» **What is needed**
Beginning at the line that contains "Close-up of I41V beside the target's I20.", reproduce the entries below exactly, ending with the line that contains "Scientist: On that". Omit each picture.

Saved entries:
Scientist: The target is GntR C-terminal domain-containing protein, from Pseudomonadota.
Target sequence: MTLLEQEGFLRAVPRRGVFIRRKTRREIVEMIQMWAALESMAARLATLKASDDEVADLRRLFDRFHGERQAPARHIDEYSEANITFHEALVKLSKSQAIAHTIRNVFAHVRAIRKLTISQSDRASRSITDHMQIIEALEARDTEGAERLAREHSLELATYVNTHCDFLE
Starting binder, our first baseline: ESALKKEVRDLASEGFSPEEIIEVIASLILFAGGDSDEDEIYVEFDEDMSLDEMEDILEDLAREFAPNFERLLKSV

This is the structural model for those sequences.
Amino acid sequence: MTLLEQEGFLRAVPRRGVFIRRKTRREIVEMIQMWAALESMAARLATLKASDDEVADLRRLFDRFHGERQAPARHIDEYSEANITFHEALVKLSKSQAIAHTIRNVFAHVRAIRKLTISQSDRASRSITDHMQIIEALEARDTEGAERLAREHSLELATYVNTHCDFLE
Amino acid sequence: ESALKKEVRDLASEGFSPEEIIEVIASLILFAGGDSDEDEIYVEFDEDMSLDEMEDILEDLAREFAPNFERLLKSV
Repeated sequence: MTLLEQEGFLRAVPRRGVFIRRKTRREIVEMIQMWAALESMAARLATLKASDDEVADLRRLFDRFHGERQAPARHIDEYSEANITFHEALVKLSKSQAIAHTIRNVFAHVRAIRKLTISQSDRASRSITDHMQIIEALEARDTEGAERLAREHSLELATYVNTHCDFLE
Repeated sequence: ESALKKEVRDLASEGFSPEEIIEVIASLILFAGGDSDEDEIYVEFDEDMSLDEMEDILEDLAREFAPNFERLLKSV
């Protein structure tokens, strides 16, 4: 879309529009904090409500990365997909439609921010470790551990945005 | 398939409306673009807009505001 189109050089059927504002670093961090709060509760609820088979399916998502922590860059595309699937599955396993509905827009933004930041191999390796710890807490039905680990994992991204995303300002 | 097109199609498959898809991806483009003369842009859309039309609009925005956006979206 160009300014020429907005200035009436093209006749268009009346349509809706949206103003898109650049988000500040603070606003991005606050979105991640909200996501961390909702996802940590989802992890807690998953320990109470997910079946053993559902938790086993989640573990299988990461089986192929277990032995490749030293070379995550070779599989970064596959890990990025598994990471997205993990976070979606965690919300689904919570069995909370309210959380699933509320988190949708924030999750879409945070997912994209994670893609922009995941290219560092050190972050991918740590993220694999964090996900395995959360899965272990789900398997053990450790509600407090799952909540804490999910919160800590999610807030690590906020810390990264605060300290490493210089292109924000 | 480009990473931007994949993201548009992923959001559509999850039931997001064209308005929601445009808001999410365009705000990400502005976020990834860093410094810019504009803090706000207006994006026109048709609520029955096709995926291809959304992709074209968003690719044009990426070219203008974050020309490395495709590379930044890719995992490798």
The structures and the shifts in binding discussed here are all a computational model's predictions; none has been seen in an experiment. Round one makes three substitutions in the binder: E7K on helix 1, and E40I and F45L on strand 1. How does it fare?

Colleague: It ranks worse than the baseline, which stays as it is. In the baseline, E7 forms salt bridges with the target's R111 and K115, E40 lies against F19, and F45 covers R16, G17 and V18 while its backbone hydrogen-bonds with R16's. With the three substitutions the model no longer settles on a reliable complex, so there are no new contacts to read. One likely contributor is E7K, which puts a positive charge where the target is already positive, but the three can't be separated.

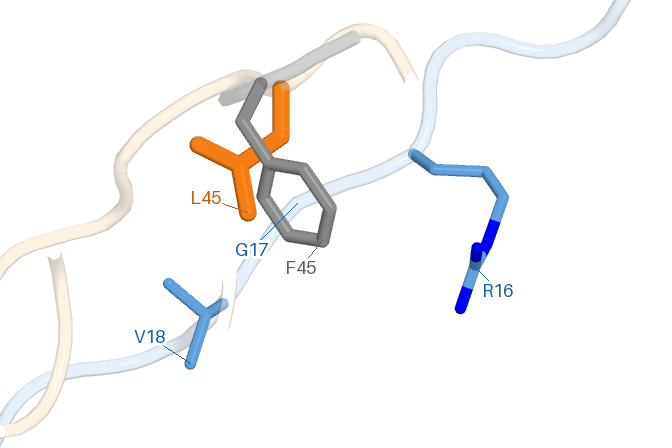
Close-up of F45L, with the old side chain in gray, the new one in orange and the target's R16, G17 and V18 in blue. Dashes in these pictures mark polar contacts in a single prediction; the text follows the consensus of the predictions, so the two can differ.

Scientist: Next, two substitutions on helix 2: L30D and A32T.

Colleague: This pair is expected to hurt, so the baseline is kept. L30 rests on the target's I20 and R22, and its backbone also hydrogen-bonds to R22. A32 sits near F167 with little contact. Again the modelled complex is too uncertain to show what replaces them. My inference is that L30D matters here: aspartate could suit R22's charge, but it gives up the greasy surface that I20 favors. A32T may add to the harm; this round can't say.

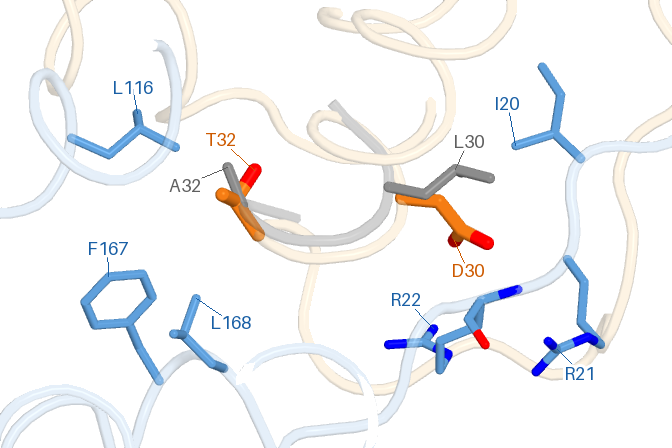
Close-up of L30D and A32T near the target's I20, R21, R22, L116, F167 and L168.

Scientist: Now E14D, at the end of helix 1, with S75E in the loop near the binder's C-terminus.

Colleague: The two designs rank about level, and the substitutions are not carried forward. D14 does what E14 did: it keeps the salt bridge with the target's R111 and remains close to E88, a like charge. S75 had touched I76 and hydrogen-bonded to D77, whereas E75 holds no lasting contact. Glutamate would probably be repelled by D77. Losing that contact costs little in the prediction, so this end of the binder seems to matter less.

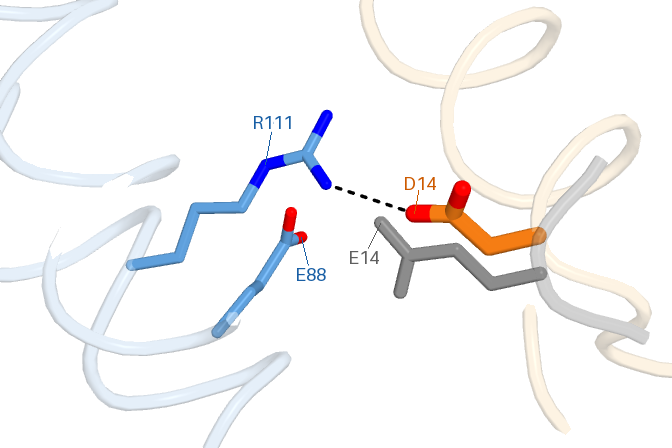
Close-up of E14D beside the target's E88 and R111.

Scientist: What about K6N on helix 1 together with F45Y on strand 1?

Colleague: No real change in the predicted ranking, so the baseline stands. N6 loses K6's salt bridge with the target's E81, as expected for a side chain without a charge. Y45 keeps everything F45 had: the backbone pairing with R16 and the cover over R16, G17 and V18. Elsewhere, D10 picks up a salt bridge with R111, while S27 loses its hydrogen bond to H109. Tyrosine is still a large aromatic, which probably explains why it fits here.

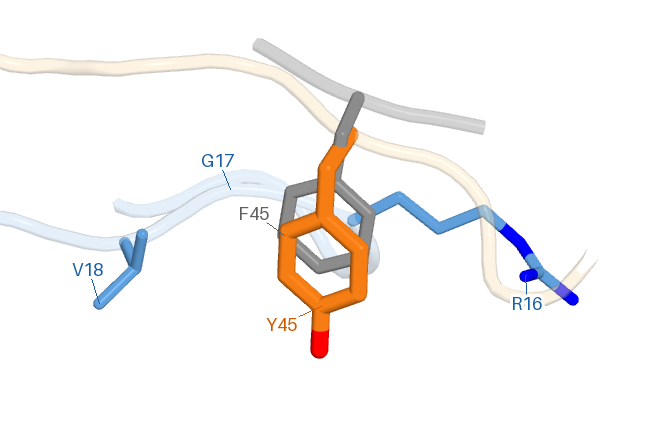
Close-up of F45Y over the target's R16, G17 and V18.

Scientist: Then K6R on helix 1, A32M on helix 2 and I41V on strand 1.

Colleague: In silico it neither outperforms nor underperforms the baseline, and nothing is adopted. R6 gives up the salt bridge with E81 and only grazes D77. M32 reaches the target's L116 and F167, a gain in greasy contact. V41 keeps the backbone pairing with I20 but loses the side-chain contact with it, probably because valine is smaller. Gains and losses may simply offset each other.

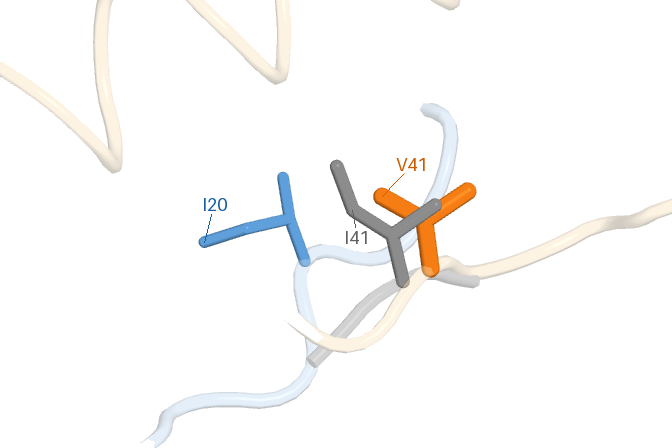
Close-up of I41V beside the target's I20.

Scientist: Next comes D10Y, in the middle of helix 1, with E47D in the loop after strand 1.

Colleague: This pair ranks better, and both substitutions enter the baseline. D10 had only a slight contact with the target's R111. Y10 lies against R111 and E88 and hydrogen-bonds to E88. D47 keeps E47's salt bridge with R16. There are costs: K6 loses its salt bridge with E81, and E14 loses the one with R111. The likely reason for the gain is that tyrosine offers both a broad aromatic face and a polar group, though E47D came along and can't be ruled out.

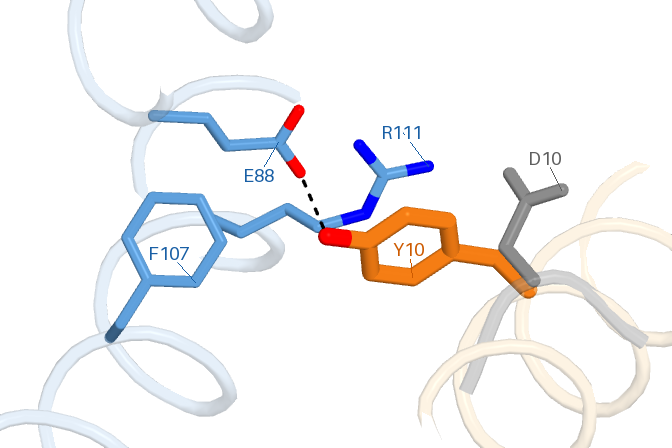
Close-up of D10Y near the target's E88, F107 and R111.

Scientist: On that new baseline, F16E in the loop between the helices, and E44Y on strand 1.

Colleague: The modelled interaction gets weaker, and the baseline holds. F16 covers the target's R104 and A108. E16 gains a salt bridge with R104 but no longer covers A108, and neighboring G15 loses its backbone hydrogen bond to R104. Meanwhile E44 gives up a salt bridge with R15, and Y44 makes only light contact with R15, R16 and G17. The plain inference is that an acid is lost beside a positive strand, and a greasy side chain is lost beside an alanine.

» **Completed task**
Close-up of I41V beside the target's I20.

Scientist: Next comes D10Y, in the middle of helix 1, with E47D in the loop after strand 1.

Colleague: This pair ranks better, and both substitutions enter the baseline. D10 had only a slight contact with the target's R111. Y10 lies against R111 and E88 and hydrogen-bonds to E88. D47 keeps E47's salt bridge with R16. There are costs: K6 loses its salt bridge with E81, and E14 loses the one with R111. The likely reason for the gain is that tyrosine offers both a broad aromatic face and a polar group, though E47D came along and can't be ruled out.

Close-up of D10Y near the target's E88, F107 and R111.

Scientist: On that new baseline, F16E in the loop between the helices, and E44Y on strand 1.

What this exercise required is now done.